---- Material supplied

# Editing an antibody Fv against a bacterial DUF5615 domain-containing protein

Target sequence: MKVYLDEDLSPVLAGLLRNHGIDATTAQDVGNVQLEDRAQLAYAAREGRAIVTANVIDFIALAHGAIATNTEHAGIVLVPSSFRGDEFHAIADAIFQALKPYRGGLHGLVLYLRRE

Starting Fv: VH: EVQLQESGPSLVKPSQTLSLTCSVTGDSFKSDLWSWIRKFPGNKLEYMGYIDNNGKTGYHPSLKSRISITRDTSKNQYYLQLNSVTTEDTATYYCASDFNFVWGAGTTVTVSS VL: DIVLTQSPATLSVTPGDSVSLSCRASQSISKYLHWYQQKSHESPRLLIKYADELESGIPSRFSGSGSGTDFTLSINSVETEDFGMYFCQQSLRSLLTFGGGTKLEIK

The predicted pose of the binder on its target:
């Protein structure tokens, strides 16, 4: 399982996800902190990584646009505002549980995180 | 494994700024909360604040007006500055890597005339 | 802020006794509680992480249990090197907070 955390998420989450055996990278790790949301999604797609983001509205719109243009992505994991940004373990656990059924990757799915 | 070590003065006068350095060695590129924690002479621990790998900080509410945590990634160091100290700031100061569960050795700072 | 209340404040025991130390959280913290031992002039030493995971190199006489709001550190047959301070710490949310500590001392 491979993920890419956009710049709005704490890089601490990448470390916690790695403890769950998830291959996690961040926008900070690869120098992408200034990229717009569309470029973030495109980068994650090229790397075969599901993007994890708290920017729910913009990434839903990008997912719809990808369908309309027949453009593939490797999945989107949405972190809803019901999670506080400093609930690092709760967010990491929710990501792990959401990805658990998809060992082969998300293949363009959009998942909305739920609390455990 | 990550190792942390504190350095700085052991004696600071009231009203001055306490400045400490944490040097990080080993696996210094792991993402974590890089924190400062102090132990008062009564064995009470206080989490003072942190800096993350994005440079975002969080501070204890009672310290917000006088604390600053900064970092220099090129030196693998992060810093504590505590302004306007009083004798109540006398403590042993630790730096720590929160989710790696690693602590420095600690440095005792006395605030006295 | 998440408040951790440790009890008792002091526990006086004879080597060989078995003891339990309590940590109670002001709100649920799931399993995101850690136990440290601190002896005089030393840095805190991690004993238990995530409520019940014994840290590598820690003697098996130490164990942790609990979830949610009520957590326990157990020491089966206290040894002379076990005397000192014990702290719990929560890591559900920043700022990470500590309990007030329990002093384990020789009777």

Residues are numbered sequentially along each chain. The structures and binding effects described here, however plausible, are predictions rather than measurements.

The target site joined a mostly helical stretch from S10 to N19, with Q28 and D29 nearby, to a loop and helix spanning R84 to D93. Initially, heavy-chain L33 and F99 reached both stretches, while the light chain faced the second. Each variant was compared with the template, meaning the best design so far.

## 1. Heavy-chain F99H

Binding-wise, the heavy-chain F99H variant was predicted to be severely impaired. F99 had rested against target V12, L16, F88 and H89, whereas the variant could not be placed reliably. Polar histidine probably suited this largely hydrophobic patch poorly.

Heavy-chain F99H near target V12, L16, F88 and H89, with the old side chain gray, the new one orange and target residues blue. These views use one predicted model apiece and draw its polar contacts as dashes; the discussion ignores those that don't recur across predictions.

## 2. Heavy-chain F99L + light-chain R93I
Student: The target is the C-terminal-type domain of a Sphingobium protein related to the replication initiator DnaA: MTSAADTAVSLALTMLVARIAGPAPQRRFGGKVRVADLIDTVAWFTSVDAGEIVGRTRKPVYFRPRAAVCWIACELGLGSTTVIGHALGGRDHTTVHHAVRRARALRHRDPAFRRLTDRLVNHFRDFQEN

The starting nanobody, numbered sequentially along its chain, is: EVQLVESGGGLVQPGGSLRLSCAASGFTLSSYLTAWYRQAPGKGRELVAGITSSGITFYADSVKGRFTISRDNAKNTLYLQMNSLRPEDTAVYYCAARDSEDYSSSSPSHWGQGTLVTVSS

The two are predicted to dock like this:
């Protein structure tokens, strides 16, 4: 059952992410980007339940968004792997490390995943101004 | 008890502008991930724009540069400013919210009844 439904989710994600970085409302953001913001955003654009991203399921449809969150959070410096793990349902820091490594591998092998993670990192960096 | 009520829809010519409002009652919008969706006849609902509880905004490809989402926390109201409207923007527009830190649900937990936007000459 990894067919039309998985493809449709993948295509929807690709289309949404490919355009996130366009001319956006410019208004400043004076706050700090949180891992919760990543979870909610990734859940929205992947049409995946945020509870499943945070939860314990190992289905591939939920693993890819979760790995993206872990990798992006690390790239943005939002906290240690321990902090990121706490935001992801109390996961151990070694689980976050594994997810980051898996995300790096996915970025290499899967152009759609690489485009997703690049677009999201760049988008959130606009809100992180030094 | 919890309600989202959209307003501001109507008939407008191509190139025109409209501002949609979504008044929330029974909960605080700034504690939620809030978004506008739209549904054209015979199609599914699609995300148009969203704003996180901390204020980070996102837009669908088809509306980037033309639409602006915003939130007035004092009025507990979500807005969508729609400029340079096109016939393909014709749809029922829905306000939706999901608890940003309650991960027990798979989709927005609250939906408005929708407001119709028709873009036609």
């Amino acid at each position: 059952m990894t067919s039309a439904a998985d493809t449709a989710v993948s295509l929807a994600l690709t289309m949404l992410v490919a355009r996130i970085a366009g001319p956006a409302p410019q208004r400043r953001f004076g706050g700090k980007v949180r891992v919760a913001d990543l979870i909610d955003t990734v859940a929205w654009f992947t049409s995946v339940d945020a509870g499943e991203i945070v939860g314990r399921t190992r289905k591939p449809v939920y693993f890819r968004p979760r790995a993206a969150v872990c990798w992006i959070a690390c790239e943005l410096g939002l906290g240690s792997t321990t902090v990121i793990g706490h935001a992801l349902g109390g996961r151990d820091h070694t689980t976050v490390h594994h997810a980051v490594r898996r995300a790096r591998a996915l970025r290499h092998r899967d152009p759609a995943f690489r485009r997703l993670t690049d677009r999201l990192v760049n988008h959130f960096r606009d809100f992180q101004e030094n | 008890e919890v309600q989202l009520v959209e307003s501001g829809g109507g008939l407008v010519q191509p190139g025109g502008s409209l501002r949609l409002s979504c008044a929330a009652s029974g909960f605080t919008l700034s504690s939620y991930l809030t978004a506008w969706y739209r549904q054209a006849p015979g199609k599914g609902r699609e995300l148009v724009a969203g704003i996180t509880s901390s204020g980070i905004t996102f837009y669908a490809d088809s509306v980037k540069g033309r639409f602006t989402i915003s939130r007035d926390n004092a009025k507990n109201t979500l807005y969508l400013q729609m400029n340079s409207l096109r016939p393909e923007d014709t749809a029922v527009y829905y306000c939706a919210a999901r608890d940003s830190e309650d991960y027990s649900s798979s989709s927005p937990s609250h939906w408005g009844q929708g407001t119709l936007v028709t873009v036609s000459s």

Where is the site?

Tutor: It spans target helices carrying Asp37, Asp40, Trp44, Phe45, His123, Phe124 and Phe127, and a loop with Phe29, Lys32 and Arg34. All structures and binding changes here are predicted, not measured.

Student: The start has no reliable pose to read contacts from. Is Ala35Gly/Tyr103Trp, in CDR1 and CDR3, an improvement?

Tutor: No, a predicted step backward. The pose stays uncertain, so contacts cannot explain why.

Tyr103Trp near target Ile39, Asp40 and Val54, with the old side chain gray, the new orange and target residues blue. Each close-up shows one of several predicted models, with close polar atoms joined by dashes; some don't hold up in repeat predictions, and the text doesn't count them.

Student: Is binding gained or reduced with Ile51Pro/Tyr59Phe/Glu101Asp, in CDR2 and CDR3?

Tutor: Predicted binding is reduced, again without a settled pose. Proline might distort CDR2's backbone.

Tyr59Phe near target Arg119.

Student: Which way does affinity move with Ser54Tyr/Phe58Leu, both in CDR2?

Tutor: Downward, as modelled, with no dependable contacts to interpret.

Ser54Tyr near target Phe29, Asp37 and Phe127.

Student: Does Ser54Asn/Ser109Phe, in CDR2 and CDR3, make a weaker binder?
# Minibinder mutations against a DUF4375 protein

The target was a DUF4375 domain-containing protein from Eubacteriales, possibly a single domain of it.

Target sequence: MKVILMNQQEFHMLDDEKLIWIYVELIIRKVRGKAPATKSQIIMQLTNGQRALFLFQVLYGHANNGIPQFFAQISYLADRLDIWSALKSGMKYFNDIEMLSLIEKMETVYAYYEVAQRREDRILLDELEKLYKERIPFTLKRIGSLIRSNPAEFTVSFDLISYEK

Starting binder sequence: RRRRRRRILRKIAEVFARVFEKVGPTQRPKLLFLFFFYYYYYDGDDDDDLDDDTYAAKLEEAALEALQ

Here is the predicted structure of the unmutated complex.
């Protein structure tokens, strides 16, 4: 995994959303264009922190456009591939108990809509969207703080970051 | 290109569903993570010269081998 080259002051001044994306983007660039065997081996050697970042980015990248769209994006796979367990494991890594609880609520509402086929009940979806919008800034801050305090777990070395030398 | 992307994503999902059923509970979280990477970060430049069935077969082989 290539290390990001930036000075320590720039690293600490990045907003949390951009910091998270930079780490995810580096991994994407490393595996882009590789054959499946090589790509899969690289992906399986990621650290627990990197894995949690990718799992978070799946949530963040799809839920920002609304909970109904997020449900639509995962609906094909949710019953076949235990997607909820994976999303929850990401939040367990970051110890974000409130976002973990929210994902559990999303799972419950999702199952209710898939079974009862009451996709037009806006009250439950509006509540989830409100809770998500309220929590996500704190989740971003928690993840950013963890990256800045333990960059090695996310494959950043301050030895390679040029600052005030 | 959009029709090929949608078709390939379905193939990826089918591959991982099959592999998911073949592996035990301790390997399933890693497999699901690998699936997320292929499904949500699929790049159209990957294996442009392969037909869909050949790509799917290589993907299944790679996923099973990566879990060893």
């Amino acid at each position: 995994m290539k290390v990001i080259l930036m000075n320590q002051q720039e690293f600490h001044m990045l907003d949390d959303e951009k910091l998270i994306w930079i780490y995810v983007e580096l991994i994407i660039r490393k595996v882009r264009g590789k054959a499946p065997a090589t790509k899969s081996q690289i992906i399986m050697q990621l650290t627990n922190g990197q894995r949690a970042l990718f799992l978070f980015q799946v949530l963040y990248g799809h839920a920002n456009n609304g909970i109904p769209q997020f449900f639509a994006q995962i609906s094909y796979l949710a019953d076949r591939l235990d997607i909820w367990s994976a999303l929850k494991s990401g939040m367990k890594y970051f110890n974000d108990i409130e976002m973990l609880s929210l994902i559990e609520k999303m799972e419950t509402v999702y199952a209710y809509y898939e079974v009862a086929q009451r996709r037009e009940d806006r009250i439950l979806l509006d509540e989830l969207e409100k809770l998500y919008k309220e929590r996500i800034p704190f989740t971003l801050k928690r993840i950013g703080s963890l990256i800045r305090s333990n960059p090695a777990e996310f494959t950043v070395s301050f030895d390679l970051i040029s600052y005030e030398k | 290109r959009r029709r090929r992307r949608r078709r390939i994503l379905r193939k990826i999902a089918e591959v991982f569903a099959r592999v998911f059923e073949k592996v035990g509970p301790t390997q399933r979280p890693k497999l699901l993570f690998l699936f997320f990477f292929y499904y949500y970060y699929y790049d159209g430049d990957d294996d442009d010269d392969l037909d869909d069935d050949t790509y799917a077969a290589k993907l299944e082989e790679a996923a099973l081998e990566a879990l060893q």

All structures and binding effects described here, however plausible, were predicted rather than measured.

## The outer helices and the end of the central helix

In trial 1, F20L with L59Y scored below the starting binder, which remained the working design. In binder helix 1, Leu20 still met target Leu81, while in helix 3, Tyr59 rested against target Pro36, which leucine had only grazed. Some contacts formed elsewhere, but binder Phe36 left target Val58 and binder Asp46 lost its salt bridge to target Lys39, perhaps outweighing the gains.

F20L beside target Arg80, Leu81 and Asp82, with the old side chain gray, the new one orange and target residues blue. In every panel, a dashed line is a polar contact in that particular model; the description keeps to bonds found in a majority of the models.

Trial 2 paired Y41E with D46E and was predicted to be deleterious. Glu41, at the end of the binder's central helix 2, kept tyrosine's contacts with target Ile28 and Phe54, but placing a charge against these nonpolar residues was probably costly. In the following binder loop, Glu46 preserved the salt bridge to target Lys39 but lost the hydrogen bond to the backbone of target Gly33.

--------

Check each line above for the word "rested" and copy the ones that have it.

* **Written response**:
Binding-wise, the heavy-chain F99H variant was predicted to be severely impaired. F99 had rested against target V12, L16, F88 and H89, whereas the variant could not be placed reliably. Polar histidine probably suited this largely hydrophobic patch poorly.
In trial 1, F20L with L59Y scored below the starting binder, which remained the working design. In binder helix 1, Leu20 still met target Leu81, while in helix 3, Tyr59 rested against target Pro36, which leucine had only grazed. Some contacts formed elsewhere, but binder Phe36 left target Val58 and binder Asp46 lost its salt bridge to target Lys39, perhaps outweighing the gains.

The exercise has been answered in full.